И почтила бы надпись такая
Всех нас.
50-е годы
КОММЕНТАРИИ
В пятом томе настоящего издания собраны наиболее важные статьи, заметки, стихотворения Брехта, посвященные вопросам искусства и литературы. Работы о театре, занимающие весь второй полутом и значительную часть первого, отобраны из немецкого семитомного издания (Bertоld Brecht, Schriften zum Theater, B-de 1-7, Frankfurt am Main, 1963-1964). Статьи и заметки Брехта о поэзии взяты из соответствующего немецкого сборника (Bertolt Brect, Uber Lyrik, Berlin und Weimar, 1964).
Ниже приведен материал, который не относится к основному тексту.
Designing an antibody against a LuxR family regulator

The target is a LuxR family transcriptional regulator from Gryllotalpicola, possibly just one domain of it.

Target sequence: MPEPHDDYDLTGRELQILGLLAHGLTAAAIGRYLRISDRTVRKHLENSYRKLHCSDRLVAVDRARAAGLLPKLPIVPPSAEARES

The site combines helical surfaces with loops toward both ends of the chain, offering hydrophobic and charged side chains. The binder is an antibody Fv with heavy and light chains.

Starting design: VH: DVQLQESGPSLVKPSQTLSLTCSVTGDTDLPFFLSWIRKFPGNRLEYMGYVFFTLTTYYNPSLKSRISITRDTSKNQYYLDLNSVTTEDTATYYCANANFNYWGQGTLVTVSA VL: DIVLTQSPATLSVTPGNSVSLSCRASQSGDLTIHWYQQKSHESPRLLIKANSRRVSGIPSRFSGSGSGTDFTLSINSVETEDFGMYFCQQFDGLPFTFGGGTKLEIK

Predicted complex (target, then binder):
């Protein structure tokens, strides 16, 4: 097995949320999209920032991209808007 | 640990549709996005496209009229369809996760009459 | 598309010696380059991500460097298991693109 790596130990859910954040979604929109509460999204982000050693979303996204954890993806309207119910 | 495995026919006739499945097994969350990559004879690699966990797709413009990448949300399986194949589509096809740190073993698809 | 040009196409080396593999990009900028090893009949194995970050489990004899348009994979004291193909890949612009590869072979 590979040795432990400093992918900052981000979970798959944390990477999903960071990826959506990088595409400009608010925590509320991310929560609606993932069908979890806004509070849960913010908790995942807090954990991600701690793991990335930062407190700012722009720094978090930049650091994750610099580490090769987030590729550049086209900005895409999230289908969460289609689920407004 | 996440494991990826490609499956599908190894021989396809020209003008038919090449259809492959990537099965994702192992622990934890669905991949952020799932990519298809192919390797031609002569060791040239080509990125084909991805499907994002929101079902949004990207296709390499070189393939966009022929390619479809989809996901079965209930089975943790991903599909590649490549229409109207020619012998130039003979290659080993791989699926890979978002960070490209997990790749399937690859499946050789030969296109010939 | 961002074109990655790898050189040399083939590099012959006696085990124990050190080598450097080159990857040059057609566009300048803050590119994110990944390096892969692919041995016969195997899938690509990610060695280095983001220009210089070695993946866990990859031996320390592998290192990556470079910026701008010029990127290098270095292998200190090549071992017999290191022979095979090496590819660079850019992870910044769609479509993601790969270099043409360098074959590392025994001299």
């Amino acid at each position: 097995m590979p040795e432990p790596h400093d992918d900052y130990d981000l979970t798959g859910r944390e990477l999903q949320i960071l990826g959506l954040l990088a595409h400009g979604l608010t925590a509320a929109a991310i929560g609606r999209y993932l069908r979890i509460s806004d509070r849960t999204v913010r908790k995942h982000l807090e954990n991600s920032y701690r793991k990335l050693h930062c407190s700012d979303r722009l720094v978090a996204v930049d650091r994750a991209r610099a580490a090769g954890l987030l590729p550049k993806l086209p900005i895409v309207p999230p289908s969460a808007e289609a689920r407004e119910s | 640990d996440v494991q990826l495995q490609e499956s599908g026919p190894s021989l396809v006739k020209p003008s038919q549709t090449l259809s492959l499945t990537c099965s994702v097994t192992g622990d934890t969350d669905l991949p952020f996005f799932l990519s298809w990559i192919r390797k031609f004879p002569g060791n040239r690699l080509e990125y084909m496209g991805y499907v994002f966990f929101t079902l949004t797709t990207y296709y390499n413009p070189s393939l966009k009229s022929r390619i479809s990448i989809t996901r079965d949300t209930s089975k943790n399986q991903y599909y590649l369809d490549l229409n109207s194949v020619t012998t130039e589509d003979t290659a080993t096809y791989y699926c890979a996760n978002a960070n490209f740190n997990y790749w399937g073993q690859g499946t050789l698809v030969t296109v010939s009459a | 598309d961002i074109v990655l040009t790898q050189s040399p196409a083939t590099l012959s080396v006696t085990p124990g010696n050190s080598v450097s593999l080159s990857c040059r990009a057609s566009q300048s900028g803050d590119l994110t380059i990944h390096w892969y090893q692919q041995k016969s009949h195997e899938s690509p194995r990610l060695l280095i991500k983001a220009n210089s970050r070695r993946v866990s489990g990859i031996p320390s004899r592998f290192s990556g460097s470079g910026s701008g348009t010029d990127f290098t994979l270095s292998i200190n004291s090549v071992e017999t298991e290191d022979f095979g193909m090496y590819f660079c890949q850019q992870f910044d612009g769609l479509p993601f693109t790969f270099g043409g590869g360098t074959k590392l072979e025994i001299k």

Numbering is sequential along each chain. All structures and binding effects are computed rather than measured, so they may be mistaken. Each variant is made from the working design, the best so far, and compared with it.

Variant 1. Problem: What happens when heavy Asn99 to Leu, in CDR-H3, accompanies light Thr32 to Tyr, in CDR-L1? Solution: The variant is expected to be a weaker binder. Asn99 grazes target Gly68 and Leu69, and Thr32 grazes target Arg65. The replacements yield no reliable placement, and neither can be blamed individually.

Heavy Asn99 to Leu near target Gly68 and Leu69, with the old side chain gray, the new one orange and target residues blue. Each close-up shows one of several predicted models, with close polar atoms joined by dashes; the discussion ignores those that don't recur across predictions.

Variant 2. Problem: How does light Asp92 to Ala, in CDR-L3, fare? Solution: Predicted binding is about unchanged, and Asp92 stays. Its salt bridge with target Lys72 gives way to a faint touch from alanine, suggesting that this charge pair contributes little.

Для отбора стихотворений использовано восьмитомное немецкое издание, из которого до сих пор вышло шесть томов (Bertolt Brecht, Gedichte, B-de 1-6, Berlin, 1961-1964). Все остальные материалы - публицистика, работы по общим вопросам эстетики, статьи о литературе, изобразительных искусствах и пр. - до сих пор не собраны в особых немецких изданиях. Они рассеяны в частично забытой и трудно доступной периодике, в альманахах, сборниках и т. д., откуда их и пришлось извлекать для данного издания.
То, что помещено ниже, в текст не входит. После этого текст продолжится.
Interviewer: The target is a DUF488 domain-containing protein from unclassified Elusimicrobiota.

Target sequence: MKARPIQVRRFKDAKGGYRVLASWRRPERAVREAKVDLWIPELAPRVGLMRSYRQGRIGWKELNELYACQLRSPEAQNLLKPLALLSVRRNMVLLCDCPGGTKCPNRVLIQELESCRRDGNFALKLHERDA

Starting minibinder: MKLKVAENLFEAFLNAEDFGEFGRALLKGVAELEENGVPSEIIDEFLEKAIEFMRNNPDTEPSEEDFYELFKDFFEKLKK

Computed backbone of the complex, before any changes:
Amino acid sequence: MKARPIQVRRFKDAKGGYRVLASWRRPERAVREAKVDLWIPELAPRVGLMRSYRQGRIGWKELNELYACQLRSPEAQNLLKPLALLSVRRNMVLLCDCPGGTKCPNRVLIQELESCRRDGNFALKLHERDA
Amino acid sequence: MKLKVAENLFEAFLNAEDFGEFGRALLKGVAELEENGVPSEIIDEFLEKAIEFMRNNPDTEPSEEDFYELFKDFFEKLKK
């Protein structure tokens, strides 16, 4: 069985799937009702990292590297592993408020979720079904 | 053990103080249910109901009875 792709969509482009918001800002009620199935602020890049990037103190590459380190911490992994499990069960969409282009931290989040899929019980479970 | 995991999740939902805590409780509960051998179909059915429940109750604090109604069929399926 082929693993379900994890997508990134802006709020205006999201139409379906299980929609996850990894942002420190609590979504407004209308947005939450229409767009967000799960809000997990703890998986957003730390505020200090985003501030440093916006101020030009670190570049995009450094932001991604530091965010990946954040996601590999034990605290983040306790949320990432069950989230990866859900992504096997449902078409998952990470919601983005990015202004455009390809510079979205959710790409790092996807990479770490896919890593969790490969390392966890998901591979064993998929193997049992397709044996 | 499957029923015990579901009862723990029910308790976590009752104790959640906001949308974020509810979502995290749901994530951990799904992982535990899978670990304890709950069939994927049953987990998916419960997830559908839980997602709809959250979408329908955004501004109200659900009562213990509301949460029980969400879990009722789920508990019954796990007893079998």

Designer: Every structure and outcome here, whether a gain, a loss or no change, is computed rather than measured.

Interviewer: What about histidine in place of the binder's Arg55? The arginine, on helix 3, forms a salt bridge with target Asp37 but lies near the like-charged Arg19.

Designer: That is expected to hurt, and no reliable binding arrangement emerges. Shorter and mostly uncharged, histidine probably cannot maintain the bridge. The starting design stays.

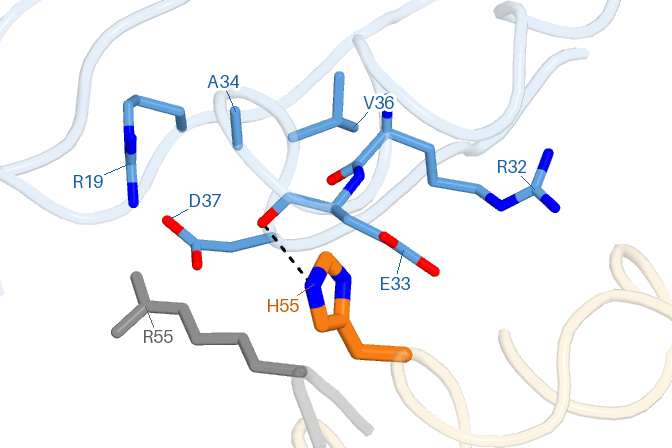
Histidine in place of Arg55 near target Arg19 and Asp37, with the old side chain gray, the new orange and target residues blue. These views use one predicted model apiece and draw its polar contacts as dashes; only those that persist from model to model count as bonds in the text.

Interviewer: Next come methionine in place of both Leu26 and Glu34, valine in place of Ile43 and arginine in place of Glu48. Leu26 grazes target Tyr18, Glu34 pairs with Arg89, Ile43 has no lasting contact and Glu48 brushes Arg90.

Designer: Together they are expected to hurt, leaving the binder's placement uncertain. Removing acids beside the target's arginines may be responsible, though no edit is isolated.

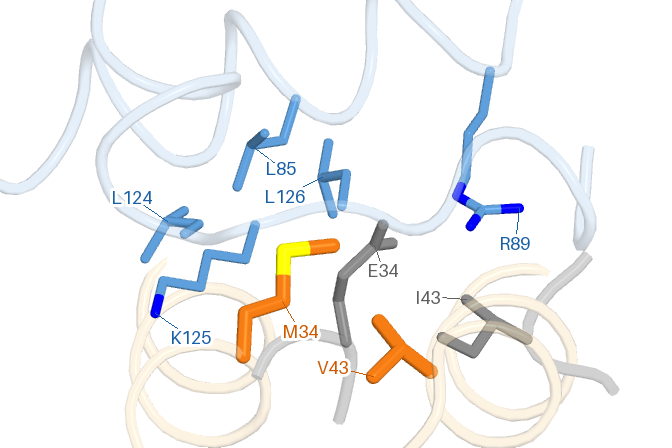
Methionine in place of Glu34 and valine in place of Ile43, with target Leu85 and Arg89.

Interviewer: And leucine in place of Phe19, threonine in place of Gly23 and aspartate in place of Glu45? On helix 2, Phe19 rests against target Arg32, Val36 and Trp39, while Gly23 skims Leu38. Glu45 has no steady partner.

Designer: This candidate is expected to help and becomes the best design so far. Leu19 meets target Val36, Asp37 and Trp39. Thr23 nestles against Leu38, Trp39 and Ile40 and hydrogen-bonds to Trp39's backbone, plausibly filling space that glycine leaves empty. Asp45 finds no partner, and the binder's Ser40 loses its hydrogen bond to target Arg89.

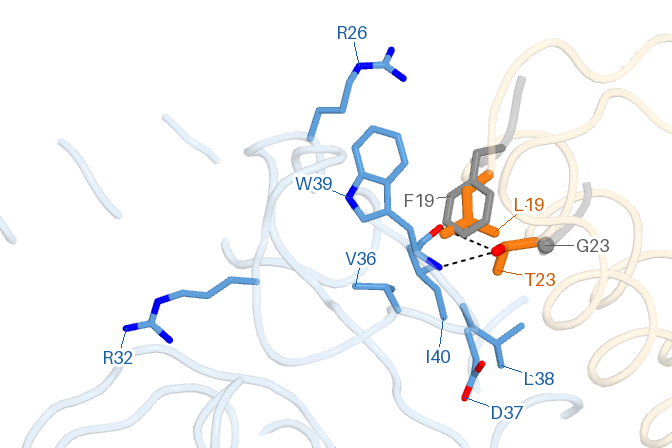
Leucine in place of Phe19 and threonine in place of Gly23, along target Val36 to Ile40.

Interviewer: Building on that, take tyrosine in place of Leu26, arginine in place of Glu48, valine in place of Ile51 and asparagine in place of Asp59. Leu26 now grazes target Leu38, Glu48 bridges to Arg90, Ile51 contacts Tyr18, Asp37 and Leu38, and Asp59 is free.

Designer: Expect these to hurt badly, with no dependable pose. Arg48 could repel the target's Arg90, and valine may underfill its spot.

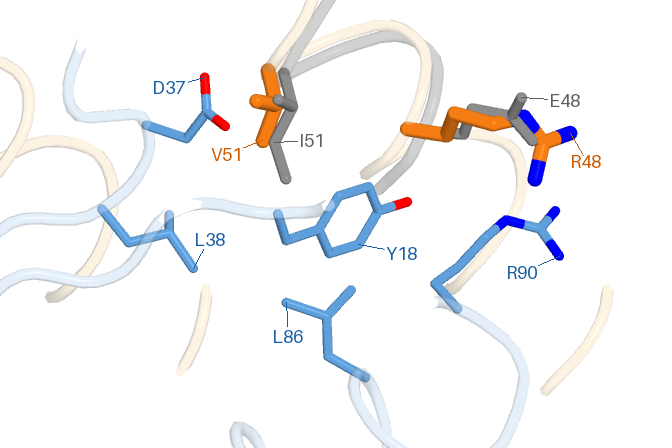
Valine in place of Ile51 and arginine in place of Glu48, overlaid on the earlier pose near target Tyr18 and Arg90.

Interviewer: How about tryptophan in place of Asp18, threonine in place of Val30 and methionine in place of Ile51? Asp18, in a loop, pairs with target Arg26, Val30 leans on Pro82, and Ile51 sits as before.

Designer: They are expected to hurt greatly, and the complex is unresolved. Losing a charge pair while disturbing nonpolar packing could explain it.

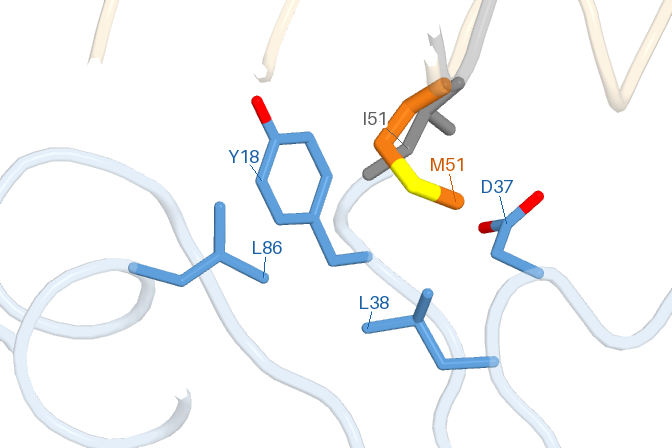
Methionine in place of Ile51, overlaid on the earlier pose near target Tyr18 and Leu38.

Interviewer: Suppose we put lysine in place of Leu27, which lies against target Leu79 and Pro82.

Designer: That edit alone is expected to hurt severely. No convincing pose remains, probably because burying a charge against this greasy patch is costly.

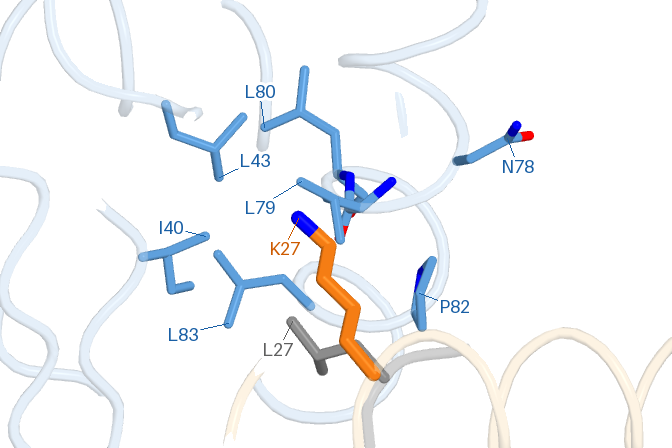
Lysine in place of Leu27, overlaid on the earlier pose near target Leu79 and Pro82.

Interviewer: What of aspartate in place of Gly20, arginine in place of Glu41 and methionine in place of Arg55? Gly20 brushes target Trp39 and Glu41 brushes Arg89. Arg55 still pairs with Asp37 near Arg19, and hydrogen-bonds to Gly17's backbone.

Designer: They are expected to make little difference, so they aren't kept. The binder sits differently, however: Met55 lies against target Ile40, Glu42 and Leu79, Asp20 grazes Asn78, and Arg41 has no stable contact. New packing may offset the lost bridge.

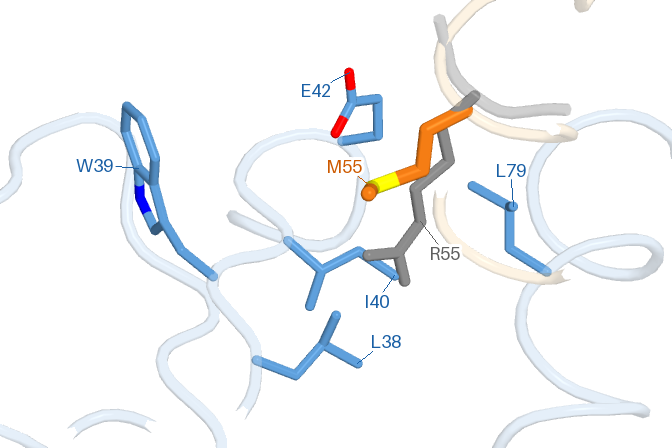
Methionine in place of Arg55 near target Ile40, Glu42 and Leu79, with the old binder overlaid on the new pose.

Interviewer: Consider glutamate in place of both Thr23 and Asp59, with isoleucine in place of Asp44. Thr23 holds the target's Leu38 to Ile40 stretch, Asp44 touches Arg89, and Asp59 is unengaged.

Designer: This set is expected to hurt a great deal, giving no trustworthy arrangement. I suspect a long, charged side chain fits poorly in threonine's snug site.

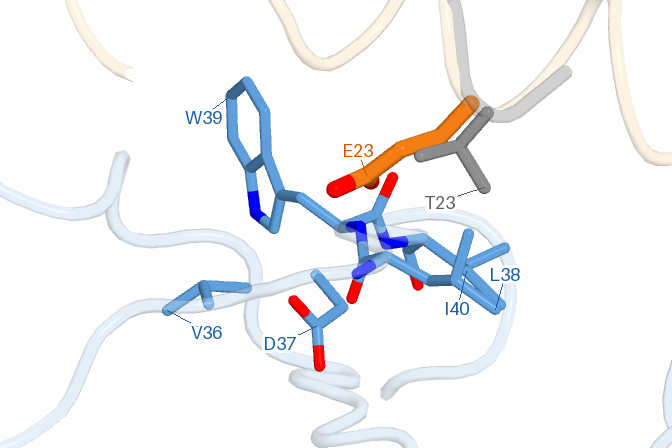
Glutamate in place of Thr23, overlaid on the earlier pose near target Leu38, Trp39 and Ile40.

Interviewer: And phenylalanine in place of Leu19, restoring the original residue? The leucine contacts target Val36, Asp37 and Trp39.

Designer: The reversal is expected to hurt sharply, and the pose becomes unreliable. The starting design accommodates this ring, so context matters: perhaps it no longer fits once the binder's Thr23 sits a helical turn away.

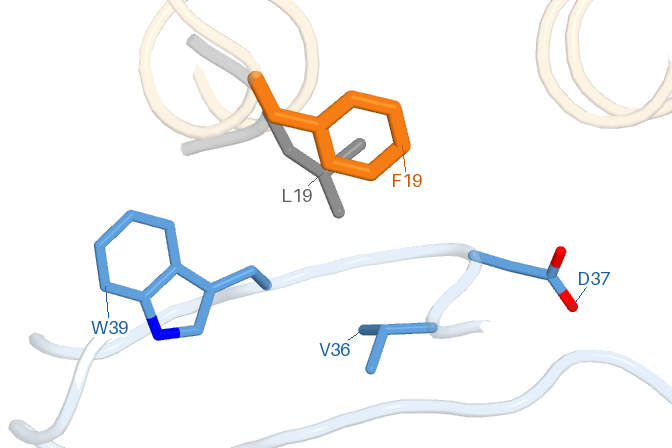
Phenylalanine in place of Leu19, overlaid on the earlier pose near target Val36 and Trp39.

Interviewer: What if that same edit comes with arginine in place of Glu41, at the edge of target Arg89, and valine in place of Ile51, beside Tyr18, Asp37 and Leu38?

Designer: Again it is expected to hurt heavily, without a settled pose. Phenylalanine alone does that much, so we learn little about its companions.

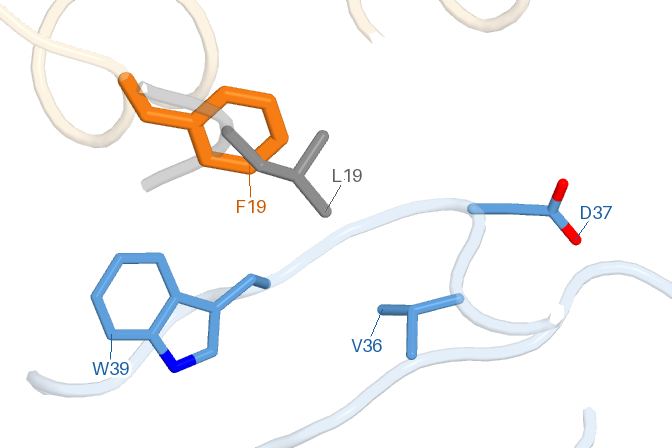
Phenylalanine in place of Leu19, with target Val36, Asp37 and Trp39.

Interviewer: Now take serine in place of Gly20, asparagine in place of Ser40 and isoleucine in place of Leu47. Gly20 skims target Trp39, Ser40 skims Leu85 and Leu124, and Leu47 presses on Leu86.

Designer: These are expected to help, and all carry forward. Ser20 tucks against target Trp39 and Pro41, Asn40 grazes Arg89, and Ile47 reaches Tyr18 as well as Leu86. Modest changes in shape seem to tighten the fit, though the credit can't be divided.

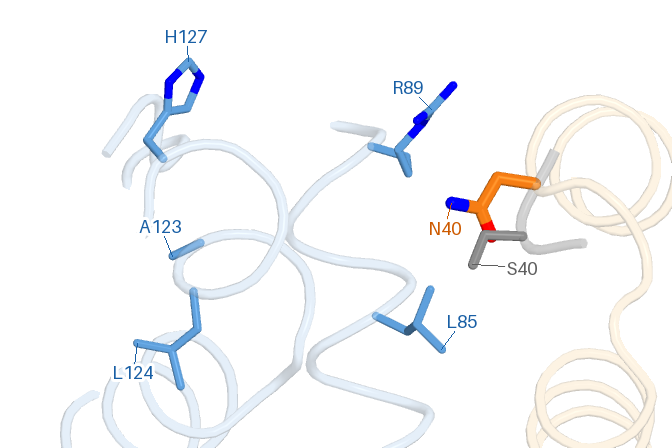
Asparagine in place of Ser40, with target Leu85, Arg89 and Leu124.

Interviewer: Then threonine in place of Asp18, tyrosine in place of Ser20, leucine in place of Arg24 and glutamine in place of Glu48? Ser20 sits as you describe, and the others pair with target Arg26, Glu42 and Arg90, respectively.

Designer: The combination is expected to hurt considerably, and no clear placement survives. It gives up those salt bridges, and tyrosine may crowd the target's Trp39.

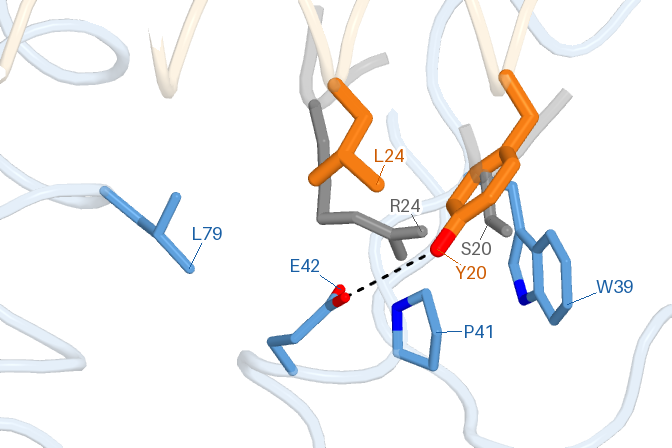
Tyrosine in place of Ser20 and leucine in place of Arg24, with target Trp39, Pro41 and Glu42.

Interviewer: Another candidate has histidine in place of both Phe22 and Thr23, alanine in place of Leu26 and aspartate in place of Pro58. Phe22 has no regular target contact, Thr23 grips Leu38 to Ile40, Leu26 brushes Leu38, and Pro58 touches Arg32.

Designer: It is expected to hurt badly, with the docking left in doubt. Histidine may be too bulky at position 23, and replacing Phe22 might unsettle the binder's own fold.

В основном в пятом томе представлены работы Брехта начиная с 1926 года, то есть с того момента, когда начали складываться первые и в то время еще незрелые идеи его теории эпического театра. Весь материал обоих полутомов распределен по тематическим разделам и рубрикам. В отдельных случаях, когда та или иная статья могла бы с равным правом быть отнесена к любой из двух рубрик, составителю приходилось принимать условное решение. Внутри каждой рубрики материал расположен (в той мере, в какой датировка поддается установлению) в хронологическом порядке, что дает возможность проследить эволюцию теоретических воззрений Брехта как в целом, так и по конкретным вопросам искусства. Лишь в разделе "О себе и своем творчестве" этот принцип нарушен: здесь вне зависимости от времени написания тех или иных статей и заметок они сгруппированы вокруг произведений Брехта, которые они комментируют и разъясняют.
О СЕБЕ И СВОЕМ ТВОРЧЕСТВЕ
ИЗ ПИСЬМА К ГЕРБЕРТУ ИЕРИНГУ
В 1922 году Герберт Иеринг как член жюри присудил Брехту за пьесу "Барабанный бой в ночи", премьера которой состоялась незадолго до этого в Мюнхенском Камерном театре, премию имени Клейста. Тогда же он обратился к Брехту с просьбой сообщить о себе основные биографические данные. Настоящее письмо является ответом на эту просьбу.